Atardecer desde el Puerto de Vigo

Tienes el honor de ser la metrópoli más grande de Galicia, el primer puerto pesquero del mundo, y contar con una de las playas más bellas de todo el planeta. Vigo, tú que naciste mirando de frente al Atlántico, con las islas Cíes protegiendo tu imponente ría, a ti quiero darte las gracias. Cada año que paso lejos soy consciente de lo mucho que te debo.
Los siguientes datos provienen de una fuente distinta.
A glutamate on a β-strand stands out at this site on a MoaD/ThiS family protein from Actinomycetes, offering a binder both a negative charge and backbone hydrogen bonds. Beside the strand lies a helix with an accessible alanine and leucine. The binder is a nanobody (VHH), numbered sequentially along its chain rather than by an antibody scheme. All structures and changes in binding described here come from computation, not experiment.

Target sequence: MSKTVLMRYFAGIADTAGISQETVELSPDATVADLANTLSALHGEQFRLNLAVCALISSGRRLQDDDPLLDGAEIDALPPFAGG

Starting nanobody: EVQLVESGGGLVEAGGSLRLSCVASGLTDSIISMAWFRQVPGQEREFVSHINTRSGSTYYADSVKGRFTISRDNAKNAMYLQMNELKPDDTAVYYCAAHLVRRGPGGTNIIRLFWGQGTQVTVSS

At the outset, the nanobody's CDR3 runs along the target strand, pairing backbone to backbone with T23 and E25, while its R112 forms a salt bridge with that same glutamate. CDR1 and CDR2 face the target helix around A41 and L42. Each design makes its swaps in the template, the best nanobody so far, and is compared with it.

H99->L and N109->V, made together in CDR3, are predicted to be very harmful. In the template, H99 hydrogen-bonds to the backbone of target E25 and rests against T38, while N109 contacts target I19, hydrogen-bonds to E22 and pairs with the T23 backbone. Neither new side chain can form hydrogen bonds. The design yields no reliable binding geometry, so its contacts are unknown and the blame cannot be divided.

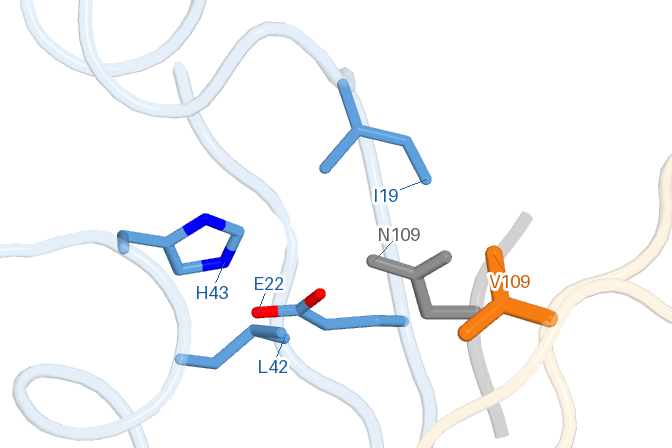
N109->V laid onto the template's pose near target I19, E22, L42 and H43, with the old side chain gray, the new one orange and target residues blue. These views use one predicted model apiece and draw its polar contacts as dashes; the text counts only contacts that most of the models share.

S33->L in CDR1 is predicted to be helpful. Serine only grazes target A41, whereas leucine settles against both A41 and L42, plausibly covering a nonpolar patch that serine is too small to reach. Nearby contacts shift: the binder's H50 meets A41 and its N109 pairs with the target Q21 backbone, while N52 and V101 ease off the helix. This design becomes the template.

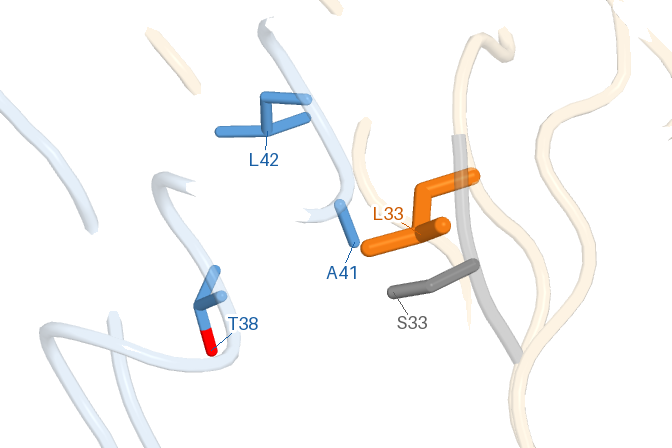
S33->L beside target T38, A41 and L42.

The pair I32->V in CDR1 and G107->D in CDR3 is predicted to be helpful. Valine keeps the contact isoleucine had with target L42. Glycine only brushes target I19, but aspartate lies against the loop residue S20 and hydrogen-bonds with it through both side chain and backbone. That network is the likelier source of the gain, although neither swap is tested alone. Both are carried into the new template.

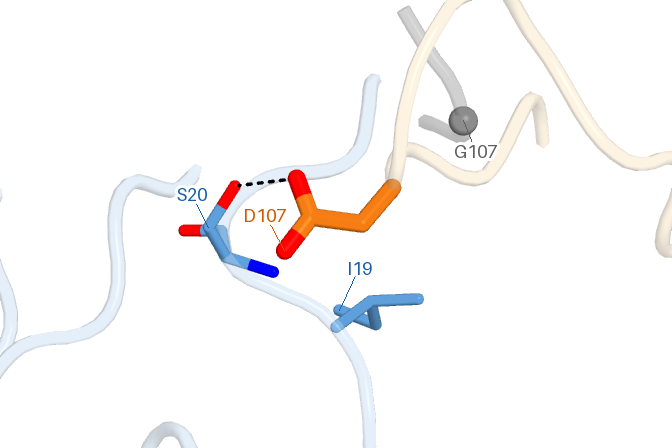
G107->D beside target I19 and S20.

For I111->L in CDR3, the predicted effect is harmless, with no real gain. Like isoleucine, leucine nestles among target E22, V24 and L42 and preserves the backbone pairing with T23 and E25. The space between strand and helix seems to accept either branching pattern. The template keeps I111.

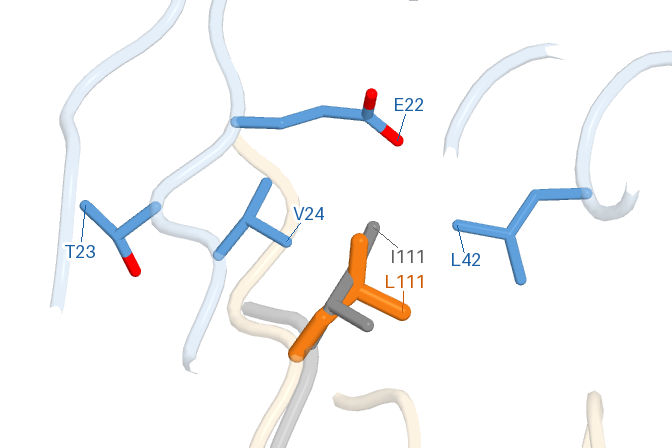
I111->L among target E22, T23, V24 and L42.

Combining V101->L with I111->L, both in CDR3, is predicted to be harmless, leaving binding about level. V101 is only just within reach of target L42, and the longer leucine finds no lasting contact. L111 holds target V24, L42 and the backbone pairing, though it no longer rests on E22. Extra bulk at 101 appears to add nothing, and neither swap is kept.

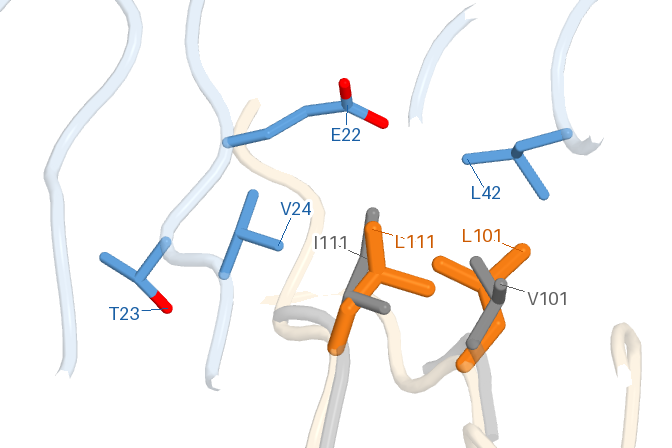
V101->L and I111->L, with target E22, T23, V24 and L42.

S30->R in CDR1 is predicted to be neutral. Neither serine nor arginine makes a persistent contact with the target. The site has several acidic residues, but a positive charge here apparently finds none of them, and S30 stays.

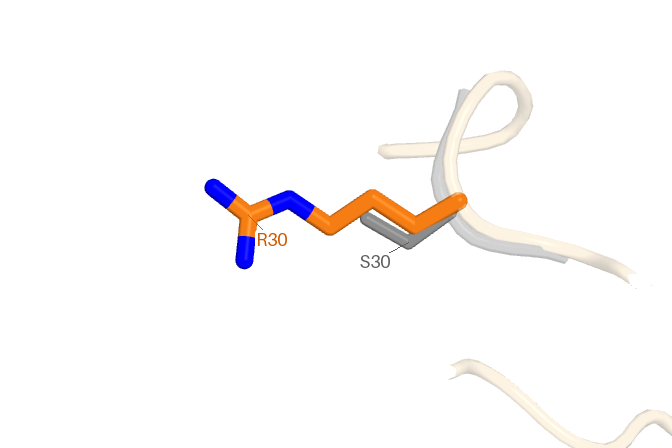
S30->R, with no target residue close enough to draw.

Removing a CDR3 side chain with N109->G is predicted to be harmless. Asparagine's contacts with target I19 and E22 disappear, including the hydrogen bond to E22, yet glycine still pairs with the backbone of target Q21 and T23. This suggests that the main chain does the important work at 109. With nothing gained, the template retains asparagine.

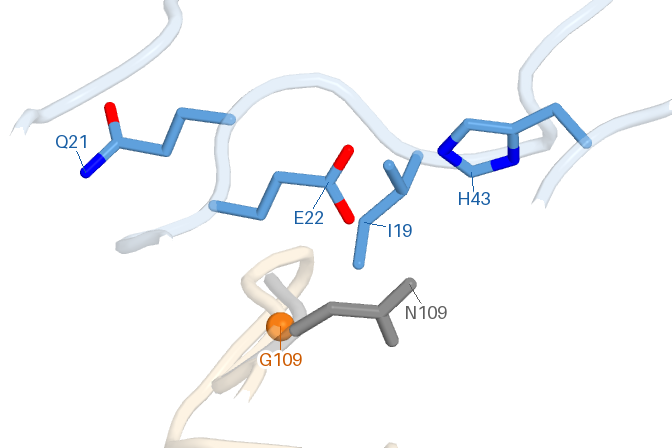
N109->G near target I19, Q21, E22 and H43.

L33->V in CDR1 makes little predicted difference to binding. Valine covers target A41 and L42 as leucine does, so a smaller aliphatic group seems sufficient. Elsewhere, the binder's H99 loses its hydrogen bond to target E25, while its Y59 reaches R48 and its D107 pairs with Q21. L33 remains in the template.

Gracias Vigo por enseñarme la belleza del mar, por permitirme contemplar esas puestas de Sol desde el monte del Castro. Tú  me enseñaste que a veces ganar  no es lo más importante, todavía recuerdo esa tanda de penaltis en 1994 contra el Zaragoza, un Celta que nos hace soñar y sufrir a partes iguales, sería más fácil ser de otro, pero entonces perdería una parte de mí. Un vigués sabe que la vida no es una línea recta, que hay muchas cuestas, y vaya si las hay en Vigo.

Gracias por las noches de Churruca, por las de vinos, y por todas las personas que conocí, por aquellos que se convirtieron en mis amigos y por los que no.  Gracias por los paseos por Príncipe, los veranos en el Vao, y los turnos en Citroën.  Gracias Vigo porque tú me enseñaste lo más importante, me enseñaste que ser vigués es para toda la vida, que me puedo ir una y mil veces y siempre estarás en el mismo lugar, esperando a aquellos que crecimos en tu seno, acogiendo a los nuevos que llegan, porque eres una ciudad viva, de gente amable, donde hacer amigos es fácil, siempre benéfica.

 Gracias por ser mi hogar, fiel, leal, valerosa y siempre benéfica ciudad de Vigo.